#### Materials provided
_ _ _ _
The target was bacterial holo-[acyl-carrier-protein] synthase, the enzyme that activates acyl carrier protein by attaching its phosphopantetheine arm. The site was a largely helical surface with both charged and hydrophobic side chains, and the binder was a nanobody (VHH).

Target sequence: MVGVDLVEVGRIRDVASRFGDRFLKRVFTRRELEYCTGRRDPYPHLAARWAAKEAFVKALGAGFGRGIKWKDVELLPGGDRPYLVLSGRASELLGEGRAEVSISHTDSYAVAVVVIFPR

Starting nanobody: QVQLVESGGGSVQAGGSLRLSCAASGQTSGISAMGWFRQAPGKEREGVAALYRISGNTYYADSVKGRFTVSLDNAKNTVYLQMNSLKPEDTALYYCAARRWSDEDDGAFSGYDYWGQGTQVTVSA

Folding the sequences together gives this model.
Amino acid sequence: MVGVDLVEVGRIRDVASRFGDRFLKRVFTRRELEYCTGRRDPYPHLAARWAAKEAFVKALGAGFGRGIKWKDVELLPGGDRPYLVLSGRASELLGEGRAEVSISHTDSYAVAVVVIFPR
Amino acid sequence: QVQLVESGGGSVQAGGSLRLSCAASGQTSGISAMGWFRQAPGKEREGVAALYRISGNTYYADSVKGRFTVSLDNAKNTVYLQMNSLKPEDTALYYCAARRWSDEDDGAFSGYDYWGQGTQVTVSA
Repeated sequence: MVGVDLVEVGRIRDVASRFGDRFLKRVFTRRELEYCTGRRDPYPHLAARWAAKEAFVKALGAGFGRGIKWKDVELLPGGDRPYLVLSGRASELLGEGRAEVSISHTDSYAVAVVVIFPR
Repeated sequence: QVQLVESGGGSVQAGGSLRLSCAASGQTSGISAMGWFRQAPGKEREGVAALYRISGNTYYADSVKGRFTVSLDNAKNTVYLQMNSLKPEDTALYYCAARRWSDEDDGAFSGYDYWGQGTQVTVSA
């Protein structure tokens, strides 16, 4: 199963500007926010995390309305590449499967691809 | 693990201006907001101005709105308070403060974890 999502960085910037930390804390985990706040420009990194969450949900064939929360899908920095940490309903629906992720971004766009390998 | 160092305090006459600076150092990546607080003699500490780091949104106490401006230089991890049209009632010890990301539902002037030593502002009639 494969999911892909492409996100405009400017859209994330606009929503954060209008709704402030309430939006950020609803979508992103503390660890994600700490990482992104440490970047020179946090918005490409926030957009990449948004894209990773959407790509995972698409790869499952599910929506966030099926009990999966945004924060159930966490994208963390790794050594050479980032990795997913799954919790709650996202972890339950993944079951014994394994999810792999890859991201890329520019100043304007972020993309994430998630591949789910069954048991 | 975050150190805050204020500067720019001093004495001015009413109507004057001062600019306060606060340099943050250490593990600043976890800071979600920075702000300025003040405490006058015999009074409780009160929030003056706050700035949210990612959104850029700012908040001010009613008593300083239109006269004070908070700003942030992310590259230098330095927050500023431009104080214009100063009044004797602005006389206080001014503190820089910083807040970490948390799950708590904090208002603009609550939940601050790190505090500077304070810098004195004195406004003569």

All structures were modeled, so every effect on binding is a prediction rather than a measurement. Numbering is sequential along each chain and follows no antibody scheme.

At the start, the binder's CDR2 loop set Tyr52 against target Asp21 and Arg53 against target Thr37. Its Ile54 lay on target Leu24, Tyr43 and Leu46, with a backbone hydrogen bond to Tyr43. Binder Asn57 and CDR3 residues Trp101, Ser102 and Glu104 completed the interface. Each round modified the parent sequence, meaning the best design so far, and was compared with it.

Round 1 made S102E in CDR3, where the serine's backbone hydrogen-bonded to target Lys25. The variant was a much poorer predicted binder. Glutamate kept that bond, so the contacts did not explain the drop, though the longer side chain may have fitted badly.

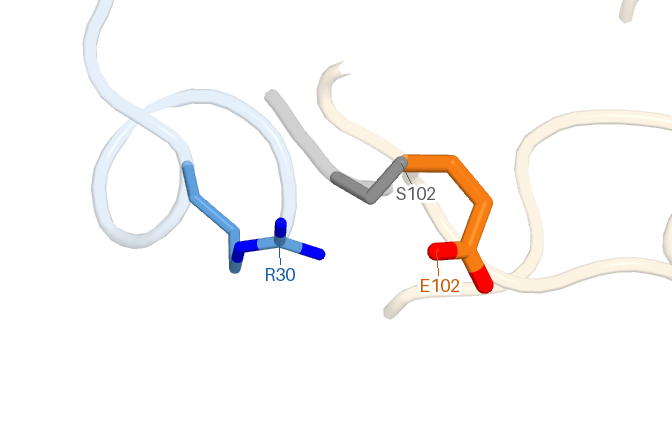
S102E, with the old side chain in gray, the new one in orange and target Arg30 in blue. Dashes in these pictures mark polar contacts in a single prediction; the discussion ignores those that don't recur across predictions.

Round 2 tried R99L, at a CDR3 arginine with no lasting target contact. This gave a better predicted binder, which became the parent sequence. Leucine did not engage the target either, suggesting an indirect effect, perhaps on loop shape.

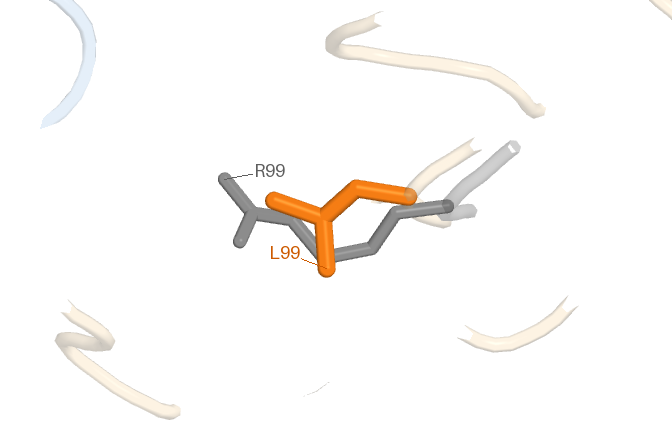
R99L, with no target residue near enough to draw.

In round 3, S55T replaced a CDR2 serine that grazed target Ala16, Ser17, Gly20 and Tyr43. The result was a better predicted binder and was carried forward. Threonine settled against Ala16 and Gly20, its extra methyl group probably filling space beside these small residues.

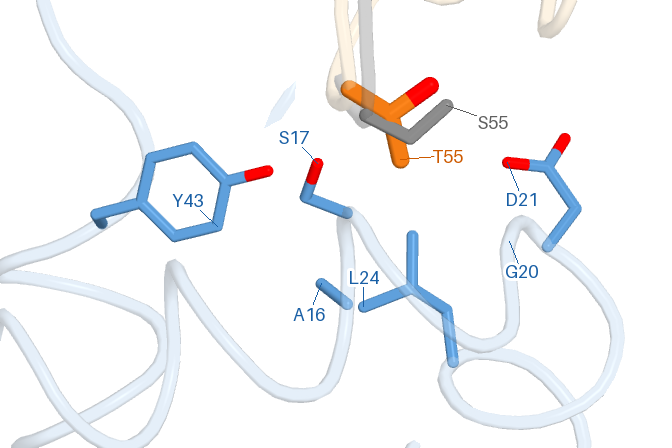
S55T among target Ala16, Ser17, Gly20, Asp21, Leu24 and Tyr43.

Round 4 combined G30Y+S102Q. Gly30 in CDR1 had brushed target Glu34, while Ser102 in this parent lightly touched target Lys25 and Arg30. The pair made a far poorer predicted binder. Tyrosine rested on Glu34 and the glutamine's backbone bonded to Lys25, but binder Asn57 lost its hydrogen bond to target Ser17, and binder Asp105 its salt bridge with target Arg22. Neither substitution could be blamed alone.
_ _ _ _
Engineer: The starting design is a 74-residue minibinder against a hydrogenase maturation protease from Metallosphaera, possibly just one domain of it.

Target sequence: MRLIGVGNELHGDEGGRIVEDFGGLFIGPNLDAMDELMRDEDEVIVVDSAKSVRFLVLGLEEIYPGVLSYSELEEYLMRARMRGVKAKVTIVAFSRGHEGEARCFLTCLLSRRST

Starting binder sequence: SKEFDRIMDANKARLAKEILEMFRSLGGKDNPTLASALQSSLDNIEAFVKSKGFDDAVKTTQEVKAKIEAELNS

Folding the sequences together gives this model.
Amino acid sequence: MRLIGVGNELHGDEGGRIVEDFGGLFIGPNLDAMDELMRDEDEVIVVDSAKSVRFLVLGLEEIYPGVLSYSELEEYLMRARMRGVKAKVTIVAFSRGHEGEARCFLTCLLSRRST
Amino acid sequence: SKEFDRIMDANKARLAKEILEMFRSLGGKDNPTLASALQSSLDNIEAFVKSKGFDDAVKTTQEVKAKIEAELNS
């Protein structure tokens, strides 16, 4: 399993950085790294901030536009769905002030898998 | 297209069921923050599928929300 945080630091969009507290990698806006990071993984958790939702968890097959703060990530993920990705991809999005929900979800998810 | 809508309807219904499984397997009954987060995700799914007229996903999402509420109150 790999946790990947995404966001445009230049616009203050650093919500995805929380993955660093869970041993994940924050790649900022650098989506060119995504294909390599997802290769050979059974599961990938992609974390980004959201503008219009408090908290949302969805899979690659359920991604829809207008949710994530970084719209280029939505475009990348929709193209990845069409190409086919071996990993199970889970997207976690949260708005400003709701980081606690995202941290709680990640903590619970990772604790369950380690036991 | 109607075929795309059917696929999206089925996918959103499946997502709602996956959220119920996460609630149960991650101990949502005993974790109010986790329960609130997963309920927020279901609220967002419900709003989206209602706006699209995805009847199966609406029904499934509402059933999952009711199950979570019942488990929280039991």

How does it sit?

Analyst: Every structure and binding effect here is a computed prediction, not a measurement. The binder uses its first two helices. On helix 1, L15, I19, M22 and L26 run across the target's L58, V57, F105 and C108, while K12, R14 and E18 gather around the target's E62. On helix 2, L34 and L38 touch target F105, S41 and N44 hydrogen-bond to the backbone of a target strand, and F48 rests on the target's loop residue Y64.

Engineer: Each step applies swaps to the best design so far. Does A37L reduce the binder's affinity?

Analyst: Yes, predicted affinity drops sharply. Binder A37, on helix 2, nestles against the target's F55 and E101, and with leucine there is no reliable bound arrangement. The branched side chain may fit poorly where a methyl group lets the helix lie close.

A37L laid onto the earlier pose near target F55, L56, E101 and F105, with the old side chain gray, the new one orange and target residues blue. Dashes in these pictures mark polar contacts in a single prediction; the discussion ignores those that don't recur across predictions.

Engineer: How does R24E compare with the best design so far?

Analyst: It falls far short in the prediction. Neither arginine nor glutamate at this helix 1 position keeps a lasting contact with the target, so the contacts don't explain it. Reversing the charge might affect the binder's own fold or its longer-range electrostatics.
_ _ _ _
#### Task prompt
Show every line in the entries where the string "longer" occurs.

#### Finished exercise
Round 1 made S102E in CDR3, where the serine's backbone hydrogen-bonded to target Lys25. The variant was a much poorer predicted binder. Glutamate kept that bond, so the contacts did not explain the drop, though the longer side chain may have fitted badly.
Analyst: It falls far short in the prediction. Neither arginine nor glutamate at this helix 1 position keeps a lasting contact with the target, so the contacts don't explain it. Reversing the charge might affect the binder's own fold or its longer-range electrostatics.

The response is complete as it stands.